【大紀元日本3月4日】重慶事件があたかも一つのスーパー爆弾のようであり、薄煕来の「唱紅打黒」といういわゆる「重慶方式」を打ち壊したばかりでなく、中共の政界や軍隊の中でも連鎖的な反応を引き起こしている。
両会開会の今、中共指導部は薄煕来にいつものように「無事」を演じさせているが、しかし、大紀元記者の金晴の取材によると、「無事」の背後には波乱万丈が隠されているという。
軍隊内部の高官によると、目下、中共指導部における闘争はすでに決戦前夜に至っており、権力闘争の格闘は軍隊の中でも大々的に展開されている。
中国の軍隊が三つの派閥に分かれている中で、中堅である少壮派とエリート派は、今のような中共内部闘争に巻き込まれ、その犠牲者になりたくないので、なるべくトラブルから逃れようとしている。章沁生副総参謀長がその一人である。
中国人民解放軍総参謀部第一副総参謀長の章沁生(上将)は、軍隊の国家化を主張したことにより、軍事委員会から停職処分を受けたという。これは、谷俊山の失脚後に軍隊における一つの重大事件である。
フランス国際放送(RFI)も1日、複数の情報源に基づいて章氏の停職処分を報道した。
瀋陽軍区の元高官と関係を持つ張氏が、大紀元に次のように情報を吐露した。章沁生副総参謀長が停職処分となった原因は、決して軍内の腐敗などを厳しく批判したため、他人の恨みを買ったものではないという。
江沢民派閥のメディアと見られる海外の「明鏡ニュースネット」も、章沁生副総参謀長の停職処分について、原因は彼が軍隊の国家化を言及したことにあり、軍事委員会主席胡錦濤が停職処分を下したと報じている。
張氏によると、章氏は中国軍隊の中の超エリートで、派閥多き軍隊の中で今の地位に登れたのも彼の優れた才能ゆえであり、したがって江沢民と胡錦濤との決戦前夜に突如軍隊の国家化を言及したのも、熟慮した上での行動にほかならいという。
つまり、章氏や前国防相張愛萍の息子張勝や李先念の娘婿の劉亜州中将ら多くの少壮派とエリート派は、軍隊が外敵を防ぐ使命を有する国家の機器であって、党内闘争の道具ではないと主張する。
張氏の分析によると、良識のある軍人たちにとって、中共内部闘争が白熱している今、どうすればよいかという問題がある。もし胡錦濤を支持すれば、「中共の指揮に従う」ことになるが、一方、軍内の最大派閥である江沢民勢力が今回の闘争中で勝利を収められるとも限らない。

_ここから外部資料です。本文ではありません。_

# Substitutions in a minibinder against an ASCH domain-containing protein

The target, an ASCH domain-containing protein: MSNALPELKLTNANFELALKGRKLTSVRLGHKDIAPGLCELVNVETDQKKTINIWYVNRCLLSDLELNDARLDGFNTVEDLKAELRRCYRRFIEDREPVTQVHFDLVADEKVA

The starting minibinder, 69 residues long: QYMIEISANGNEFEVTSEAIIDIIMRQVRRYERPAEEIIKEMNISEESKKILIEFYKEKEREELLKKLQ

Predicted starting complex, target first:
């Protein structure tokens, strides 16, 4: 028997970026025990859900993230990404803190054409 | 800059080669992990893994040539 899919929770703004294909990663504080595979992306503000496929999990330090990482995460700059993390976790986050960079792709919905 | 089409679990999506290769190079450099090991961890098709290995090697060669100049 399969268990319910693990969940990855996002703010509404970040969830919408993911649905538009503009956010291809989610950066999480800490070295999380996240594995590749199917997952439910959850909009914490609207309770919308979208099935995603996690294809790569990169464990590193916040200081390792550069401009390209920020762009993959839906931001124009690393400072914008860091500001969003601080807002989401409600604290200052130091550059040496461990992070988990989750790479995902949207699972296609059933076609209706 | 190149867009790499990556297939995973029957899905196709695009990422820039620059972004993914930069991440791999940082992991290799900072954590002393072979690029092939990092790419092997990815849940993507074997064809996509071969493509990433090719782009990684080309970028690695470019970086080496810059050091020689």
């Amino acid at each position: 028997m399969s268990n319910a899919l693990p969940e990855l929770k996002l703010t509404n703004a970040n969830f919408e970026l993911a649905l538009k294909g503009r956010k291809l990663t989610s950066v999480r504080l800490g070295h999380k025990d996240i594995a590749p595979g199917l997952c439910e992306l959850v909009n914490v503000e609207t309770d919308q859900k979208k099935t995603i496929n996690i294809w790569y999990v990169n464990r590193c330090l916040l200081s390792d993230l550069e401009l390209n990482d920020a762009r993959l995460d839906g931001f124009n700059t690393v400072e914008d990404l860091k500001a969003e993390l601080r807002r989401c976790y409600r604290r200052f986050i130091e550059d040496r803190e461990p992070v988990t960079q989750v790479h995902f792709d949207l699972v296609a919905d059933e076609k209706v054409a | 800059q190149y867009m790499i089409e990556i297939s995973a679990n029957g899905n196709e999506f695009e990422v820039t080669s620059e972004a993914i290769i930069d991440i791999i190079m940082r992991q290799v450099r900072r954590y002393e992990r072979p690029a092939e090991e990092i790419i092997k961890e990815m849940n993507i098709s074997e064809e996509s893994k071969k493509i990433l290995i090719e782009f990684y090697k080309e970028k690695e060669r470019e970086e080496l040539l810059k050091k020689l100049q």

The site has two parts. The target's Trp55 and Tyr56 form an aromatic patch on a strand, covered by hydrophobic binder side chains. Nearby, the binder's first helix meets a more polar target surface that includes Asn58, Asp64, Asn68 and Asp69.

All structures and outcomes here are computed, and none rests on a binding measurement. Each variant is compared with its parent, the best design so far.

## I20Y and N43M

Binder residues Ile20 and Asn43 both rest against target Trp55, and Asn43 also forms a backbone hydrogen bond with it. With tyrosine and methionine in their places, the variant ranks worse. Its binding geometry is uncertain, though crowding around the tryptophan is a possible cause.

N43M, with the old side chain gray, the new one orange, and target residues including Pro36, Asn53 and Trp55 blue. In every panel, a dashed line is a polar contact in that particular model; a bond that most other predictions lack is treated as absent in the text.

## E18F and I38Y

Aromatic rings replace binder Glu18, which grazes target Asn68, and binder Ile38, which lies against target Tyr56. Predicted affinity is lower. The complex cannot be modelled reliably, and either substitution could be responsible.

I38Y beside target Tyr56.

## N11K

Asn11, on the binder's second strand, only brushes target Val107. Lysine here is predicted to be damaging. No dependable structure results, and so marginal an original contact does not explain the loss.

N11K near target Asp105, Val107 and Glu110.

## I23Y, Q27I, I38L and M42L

より重要なのは、国民の税金で養われている軍隊が個人の権力闘争の犠牲者になってはならない。
もし江沢民の勢力にも頼らず、中共の指揮にも従いたくなければ、唯一の道は軍隊が中立できる国家の軍隊化を実現することにある。
関連の評論によると、中共の統制がかなりの危機に陥っている今、もし国家の軍隊化が実現されれば、あっという間に中共は崩壊してしまう。これについて指導部も認識している。したがって軍隊化を絶対許さないのである。

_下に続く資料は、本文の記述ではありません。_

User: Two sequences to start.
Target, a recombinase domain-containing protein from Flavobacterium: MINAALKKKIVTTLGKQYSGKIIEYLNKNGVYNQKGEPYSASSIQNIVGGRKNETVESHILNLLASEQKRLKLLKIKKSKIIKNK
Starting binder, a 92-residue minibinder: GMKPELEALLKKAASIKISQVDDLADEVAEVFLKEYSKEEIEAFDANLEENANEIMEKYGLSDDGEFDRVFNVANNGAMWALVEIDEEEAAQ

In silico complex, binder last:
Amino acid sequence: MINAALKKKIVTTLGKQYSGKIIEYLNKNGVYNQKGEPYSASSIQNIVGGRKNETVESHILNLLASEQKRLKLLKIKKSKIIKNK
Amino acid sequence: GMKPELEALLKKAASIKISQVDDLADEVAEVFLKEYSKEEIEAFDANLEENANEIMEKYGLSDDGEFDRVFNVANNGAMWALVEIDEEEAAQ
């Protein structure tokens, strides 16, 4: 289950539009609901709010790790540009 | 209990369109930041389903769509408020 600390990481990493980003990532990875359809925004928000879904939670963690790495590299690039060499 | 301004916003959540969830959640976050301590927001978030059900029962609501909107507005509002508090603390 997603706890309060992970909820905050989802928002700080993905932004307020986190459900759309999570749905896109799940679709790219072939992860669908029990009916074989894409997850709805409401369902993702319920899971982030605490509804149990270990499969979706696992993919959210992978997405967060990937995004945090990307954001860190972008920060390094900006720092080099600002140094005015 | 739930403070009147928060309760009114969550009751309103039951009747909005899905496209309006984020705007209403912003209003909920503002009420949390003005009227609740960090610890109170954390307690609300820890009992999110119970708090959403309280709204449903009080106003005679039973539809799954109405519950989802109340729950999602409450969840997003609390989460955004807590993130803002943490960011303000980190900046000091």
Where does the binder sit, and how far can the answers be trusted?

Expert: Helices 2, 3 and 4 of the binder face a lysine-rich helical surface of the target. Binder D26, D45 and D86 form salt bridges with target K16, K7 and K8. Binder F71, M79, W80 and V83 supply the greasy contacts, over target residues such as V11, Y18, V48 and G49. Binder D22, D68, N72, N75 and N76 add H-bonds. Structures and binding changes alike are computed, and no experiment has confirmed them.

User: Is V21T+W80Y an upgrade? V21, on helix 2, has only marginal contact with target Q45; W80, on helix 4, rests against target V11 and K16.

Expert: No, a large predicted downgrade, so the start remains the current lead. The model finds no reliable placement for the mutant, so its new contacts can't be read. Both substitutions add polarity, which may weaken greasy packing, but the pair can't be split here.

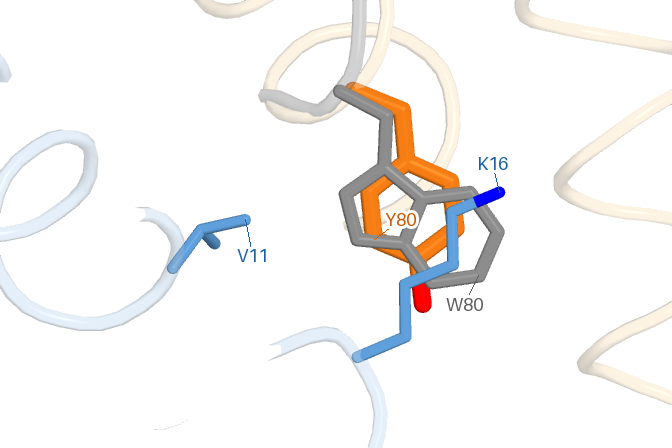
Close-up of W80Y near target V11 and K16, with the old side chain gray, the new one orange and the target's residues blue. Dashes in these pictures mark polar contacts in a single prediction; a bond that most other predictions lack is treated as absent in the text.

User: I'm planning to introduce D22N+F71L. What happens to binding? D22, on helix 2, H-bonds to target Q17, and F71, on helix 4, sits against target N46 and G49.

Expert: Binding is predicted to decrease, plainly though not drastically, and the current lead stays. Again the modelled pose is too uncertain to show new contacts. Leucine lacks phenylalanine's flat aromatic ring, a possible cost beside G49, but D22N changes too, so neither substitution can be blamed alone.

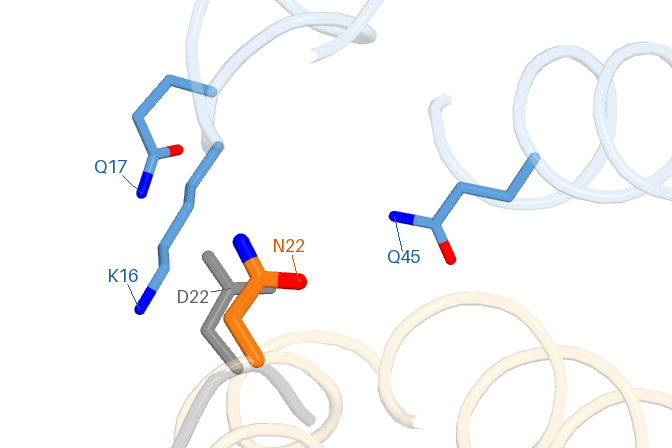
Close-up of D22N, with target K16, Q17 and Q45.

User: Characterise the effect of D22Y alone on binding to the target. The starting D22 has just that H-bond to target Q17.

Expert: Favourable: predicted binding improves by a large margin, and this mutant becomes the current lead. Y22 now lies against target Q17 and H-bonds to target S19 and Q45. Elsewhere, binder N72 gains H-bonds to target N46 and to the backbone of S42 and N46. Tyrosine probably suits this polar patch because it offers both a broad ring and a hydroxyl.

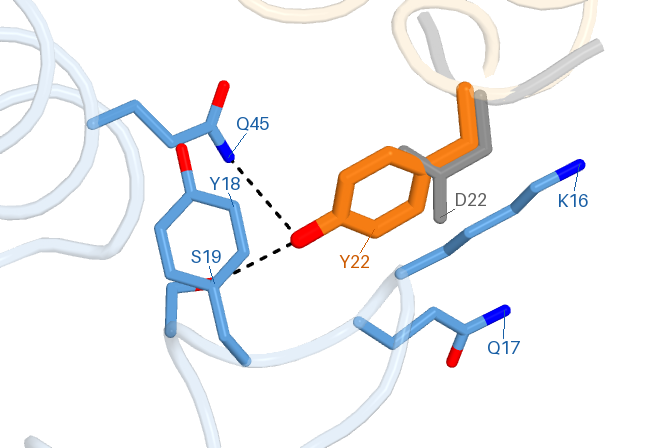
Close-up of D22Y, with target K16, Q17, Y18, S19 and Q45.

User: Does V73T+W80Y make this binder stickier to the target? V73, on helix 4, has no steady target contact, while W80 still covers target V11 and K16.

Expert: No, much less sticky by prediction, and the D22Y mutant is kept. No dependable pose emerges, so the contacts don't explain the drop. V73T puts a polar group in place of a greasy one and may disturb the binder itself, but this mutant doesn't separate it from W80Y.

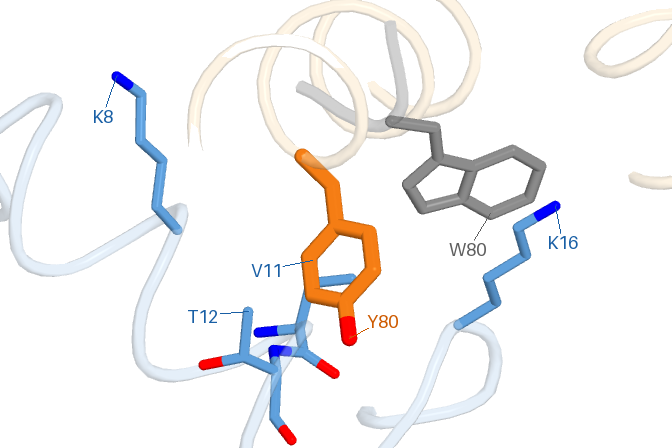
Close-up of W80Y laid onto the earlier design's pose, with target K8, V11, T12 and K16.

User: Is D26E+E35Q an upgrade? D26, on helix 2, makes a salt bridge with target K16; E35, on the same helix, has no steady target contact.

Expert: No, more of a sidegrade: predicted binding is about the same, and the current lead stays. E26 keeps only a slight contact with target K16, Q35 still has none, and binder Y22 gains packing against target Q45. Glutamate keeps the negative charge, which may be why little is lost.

張氏は、おそらく章氏は乱が起きる前夜に故意にこのような発言をし、権力闘争の中心から逃れ、目の前の安全を守った上で、今後機を見て再起を図るのではないかと分析する。これこそ軍事戦略家に相応しい行動だろう、と張氏はいう。
上記の動向に関連するか否か、両会の開会前から、中国軍内で中共に忠誠心を示す運動が大々的に展開されている。軍事委員会のメンバーから各軍区の司令官、一般の幹部まで、ことごとく中共に忠誠するとの態度を表明している。
2月10日から軍事委員会に所属する各機関がいずれも「政治を重んじ、大局を顧み、紀律を守る」という教育運動を大々的に展開し、「党中央と胡錦濤主席の指揮に従う」とのスローガンを表明している等々も、その象徴的である。
しかしこういった、故意に態度を表明させるという行為自体に疑問が投げかけられる。すなわち中共への忠誠心の欠如が逆に読み取れるのである。
激変の前夜において、今後、軍隊も次第に分裂し、予想外の事件の発生も排除できない。軍隊の動向はまちがいなく、中国の政局に決定的な影響を与えていくものと思われる。